··· MATERIAL SUPPLIED ···

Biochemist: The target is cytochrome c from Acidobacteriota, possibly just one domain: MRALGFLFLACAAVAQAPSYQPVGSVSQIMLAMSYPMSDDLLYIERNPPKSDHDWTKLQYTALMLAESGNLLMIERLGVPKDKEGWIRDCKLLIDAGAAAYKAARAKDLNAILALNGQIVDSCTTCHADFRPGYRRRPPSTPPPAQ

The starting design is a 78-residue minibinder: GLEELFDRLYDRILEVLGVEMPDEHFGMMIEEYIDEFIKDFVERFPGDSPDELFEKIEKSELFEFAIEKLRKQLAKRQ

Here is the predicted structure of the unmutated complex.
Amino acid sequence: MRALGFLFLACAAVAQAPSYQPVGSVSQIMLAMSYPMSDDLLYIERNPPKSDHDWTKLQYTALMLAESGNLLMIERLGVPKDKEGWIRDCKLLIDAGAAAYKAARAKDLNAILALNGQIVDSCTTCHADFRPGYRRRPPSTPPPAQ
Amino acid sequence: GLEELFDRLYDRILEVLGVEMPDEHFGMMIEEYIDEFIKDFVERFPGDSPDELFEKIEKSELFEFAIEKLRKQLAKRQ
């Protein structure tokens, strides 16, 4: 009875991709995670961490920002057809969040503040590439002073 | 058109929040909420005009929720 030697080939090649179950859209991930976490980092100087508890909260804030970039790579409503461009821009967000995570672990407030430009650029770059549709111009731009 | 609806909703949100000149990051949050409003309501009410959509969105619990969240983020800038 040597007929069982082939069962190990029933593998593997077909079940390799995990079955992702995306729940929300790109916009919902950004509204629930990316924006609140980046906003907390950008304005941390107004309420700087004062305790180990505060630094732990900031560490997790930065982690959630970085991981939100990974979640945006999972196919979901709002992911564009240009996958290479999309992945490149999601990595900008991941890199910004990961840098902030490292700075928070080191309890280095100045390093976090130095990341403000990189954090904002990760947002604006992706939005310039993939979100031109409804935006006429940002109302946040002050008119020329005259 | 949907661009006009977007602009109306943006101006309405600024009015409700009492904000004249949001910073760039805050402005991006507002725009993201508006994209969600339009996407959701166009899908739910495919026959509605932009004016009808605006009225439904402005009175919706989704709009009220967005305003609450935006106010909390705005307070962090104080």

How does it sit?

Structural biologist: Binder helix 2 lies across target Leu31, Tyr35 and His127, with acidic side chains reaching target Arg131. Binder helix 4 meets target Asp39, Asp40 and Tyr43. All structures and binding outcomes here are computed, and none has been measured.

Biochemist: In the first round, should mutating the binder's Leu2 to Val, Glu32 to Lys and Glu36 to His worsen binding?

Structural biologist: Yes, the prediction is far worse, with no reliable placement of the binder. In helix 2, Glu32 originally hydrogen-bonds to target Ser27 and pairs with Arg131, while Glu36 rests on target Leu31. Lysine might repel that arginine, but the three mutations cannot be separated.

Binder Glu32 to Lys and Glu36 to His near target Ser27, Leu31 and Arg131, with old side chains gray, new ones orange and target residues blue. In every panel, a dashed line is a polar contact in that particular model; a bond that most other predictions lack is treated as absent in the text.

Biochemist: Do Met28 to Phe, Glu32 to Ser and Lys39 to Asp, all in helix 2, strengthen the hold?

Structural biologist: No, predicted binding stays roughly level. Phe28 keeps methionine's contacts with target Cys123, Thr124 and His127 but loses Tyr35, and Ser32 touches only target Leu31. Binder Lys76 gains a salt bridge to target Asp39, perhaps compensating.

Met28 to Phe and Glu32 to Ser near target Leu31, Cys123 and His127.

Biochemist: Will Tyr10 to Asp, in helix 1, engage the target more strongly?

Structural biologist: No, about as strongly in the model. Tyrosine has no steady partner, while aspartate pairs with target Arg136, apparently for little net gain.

···
··· MATERIAL SUPPLIED ···

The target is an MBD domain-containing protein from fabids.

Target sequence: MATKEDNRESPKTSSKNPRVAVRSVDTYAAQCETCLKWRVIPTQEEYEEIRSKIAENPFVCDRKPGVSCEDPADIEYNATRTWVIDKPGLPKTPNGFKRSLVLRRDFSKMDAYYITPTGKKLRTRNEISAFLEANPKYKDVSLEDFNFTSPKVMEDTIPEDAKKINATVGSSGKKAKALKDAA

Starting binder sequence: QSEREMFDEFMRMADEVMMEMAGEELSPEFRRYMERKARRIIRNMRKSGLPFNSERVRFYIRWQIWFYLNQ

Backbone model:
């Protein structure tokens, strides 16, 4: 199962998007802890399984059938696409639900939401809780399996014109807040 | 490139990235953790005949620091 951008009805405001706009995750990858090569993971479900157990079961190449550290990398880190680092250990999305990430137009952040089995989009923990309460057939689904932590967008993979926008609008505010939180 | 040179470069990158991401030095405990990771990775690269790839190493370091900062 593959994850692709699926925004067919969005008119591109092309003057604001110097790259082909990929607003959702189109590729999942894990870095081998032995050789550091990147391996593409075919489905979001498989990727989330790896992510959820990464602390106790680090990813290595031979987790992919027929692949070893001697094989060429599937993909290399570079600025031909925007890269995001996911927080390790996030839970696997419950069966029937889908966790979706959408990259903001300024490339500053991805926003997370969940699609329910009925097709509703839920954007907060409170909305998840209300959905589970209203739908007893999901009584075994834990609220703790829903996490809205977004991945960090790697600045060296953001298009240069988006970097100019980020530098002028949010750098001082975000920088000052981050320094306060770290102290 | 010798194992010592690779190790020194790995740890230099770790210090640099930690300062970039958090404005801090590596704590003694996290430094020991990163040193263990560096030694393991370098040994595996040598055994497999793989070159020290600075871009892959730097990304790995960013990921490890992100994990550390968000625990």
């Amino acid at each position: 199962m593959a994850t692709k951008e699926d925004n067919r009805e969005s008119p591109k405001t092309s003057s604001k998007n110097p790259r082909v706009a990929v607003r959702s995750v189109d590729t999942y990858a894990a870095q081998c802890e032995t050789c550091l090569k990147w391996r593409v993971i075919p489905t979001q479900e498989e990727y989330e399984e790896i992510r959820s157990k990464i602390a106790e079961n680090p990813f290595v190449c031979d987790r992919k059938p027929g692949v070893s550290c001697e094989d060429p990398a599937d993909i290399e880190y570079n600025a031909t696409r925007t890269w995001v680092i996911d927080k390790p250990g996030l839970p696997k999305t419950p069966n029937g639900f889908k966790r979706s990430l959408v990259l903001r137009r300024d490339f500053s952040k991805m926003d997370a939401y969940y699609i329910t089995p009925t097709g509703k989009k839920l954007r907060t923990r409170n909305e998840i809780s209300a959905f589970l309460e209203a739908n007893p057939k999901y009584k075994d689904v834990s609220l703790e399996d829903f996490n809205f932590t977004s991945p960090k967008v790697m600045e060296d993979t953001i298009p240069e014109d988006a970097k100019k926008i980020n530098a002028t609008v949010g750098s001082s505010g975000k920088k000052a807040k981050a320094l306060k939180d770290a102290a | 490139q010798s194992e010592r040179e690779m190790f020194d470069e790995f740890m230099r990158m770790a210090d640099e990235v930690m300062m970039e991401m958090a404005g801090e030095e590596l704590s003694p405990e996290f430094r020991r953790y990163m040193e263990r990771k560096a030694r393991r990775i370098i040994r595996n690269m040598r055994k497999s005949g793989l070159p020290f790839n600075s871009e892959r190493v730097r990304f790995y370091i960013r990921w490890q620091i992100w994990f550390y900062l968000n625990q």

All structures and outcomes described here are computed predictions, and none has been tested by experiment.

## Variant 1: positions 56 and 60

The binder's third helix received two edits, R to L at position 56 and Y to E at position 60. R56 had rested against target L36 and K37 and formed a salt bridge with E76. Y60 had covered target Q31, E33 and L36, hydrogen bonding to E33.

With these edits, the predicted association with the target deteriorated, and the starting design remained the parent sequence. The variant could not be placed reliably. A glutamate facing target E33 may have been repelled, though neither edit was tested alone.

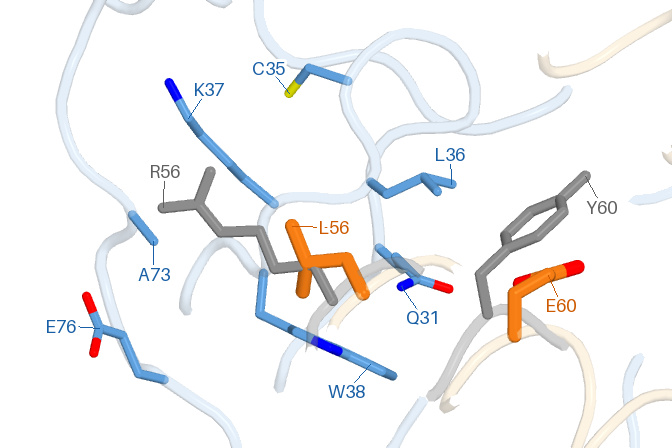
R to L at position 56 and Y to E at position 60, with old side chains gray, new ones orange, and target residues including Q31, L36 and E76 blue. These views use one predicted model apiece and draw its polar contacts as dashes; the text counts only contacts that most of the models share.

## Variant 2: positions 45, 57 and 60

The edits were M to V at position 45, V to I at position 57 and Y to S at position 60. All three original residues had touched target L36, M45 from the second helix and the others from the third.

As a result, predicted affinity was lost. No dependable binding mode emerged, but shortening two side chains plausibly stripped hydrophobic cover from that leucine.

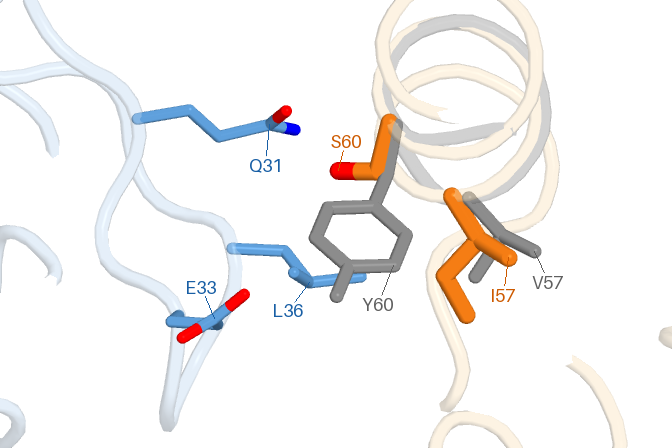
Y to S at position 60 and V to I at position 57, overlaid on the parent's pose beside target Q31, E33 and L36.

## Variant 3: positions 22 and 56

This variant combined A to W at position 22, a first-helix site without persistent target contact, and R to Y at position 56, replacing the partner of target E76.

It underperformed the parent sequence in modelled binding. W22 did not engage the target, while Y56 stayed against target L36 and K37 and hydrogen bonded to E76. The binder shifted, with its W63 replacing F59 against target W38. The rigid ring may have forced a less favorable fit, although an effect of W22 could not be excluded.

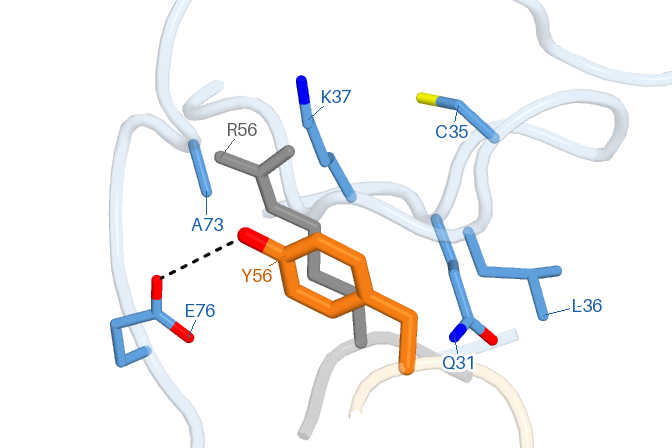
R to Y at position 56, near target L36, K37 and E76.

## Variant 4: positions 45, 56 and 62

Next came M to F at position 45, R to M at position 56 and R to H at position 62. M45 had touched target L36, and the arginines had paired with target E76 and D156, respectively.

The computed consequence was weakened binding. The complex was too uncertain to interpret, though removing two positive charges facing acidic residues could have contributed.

···
··· MATERIAL SUPPLIED ···

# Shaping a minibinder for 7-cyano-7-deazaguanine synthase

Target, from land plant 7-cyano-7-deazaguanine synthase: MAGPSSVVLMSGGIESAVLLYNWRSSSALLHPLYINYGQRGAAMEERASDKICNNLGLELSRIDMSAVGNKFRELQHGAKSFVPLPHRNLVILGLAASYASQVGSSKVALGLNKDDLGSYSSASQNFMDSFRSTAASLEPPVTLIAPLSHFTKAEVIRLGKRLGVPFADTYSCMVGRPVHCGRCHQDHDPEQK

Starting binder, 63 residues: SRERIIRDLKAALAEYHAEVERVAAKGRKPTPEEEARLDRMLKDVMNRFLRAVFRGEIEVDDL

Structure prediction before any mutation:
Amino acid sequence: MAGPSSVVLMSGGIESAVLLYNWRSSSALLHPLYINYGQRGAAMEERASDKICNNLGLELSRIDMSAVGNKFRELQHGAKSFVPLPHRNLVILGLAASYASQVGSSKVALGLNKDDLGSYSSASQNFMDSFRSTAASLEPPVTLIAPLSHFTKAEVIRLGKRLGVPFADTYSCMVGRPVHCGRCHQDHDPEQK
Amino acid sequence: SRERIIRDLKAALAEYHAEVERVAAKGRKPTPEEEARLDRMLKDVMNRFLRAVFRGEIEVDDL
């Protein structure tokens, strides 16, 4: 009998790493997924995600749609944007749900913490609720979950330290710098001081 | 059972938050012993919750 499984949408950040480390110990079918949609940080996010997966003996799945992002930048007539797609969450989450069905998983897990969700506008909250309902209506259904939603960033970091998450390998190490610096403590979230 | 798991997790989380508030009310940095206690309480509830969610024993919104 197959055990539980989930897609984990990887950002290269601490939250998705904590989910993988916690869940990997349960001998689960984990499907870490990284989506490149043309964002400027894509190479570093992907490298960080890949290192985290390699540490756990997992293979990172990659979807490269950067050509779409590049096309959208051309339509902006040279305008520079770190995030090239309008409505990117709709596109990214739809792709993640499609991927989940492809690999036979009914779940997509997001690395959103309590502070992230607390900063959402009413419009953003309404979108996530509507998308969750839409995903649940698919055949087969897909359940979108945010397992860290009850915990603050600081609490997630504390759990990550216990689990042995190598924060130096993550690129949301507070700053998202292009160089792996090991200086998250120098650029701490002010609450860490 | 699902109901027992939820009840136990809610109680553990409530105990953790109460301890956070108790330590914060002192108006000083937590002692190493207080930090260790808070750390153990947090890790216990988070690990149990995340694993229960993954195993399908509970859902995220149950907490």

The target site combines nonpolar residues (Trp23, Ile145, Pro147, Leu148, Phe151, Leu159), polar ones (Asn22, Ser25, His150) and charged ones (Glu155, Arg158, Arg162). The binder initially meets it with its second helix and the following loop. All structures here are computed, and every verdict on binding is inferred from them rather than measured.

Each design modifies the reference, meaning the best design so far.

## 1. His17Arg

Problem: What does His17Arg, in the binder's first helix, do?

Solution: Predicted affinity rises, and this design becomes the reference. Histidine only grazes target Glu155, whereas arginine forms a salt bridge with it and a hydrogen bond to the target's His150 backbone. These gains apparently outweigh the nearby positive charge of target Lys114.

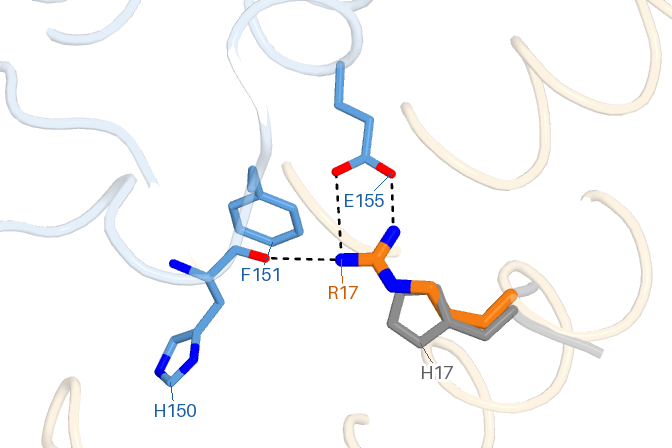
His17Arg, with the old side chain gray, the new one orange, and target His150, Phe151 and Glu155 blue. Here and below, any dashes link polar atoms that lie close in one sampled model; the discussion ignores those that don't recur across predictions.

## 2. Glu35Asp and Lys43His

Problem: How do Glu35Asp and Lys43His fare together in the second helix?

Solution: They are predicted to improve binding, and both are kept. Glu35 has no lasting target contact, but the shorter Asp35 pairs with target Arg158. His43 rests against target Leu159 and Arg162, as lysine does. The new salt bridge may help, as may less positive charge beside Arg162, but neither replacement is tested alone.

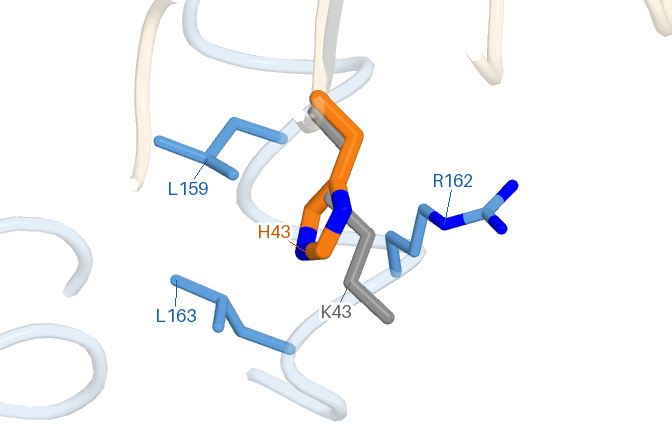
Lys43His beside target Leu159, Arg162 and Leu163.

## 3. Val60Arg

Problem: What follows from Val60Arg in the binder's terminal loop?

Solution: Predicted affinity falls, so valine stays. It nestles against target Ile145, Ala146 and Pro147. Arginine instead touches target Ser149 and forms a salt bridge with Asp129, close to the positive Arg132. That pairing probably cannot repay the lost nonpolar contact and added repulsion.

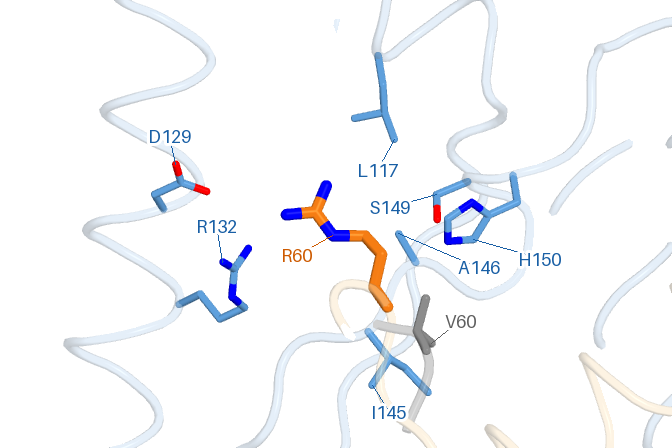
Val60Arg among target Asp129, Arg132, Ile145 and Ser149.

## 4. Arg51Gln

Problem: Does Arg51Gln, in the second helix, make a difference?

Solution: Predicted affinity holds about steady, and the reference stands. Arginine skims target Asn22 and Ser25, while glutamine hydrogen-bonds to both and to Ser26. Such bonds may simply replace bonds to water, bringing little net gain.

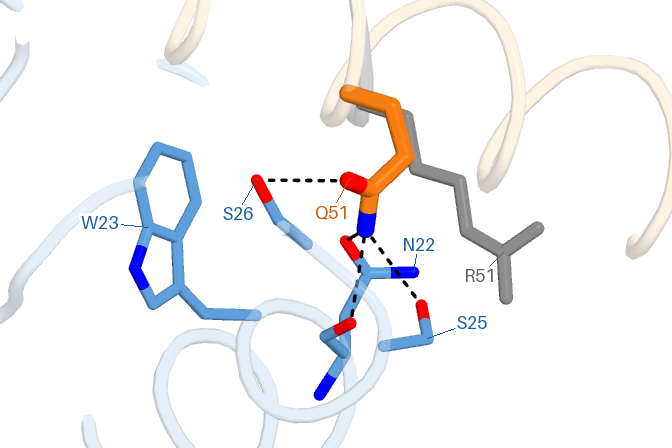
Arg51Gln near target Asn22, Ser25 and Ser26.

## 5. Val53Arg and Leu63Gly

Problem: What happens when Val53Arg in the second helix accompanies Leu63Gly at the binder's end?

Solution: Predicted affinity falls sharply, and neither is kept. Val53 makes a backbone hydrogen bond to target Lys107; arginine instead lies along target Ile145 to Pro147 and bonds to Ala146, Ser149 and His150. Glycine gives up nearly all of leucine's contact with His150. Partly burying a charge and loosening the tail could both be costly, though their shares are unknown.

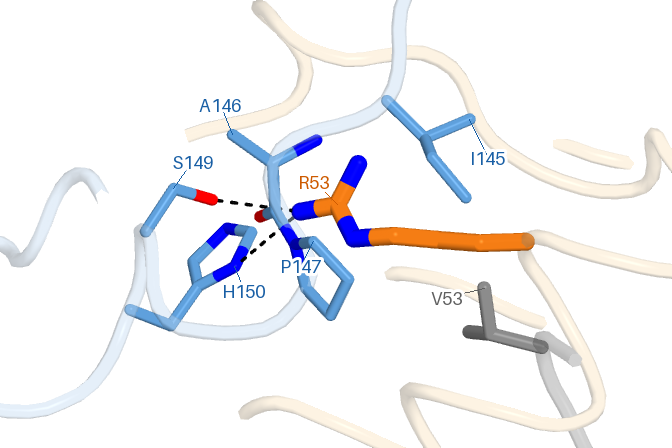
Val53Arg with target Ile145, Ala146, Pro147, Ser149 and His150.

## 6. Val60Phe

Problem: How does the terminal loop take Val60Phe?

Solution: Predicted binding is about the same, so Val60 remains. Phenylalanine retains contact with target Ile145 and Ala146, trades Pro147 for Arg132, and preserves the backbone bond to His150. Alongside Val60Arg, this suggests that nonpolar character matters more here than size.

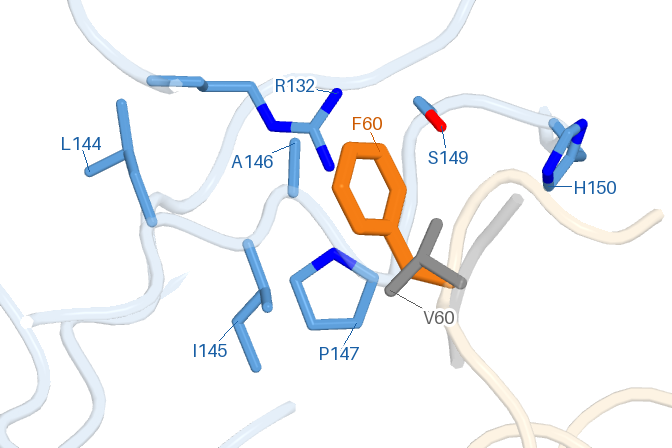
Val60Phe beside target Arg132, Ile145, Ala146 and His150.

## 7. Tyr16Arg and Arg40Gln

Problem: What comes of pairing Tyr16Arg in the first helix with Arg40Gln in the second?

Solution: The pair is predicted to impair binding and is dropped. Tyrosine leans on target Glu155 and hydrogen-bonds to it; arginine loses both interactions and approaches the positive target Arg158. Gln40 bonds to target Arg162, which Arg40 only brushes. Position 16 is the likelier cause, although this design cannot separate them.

···

* ACTIVITY:
Return exactly the lines that appear in the data above between the line containing "Solution: They are" and the line containing "## 5. Val53Arg and Leu63Gly", both of which are included, and leave the pictures out.

* ANSWER:
Solution: They are predicted to improve binding, and both are kept. Glu35 has no lasting target contact, but the shorter Asp35 pairs with target Arg158. His43 rests against target Leu159 and Arg162, as lysine does. The new salt bridge may help, as may less positive charge beside Arg162, but neither replacement is tested alone.

Lys43His beside target Leu159, Arg162 and Leu163.

## 3. Val60Arg

Problem: What follows from Val60Arg in the binder's terminal loop?

Solution: Predicted affinity falls, so valine stays. It nestles against target Ile145, Ala146 and Pro147. Arginine instead touches target Ser149 and forms a salt bridge with Asp129, close to the positive Arg132. That pairing probably cannot repay the lost nonpolar contact and added repulsion.

Val60Arg among target Asp129, Arg132, Ile145 and Ser149.

## 4. Arg51Gln

Problem: Does Arg51Gln, in the second helix, make a difference?

Solution: Predicted affinity holds about steady, and the reference stands. Arginine skims target Asn22 and Ser25, while glutamine hydrogen-bonds to both and to Ser26. Such bonds may simply replace bonds to water, bringing little net gain.

Arg51Gln near target Asn22, Ser25 and Ser26.

## 5. Val53Arg and Leu63Gly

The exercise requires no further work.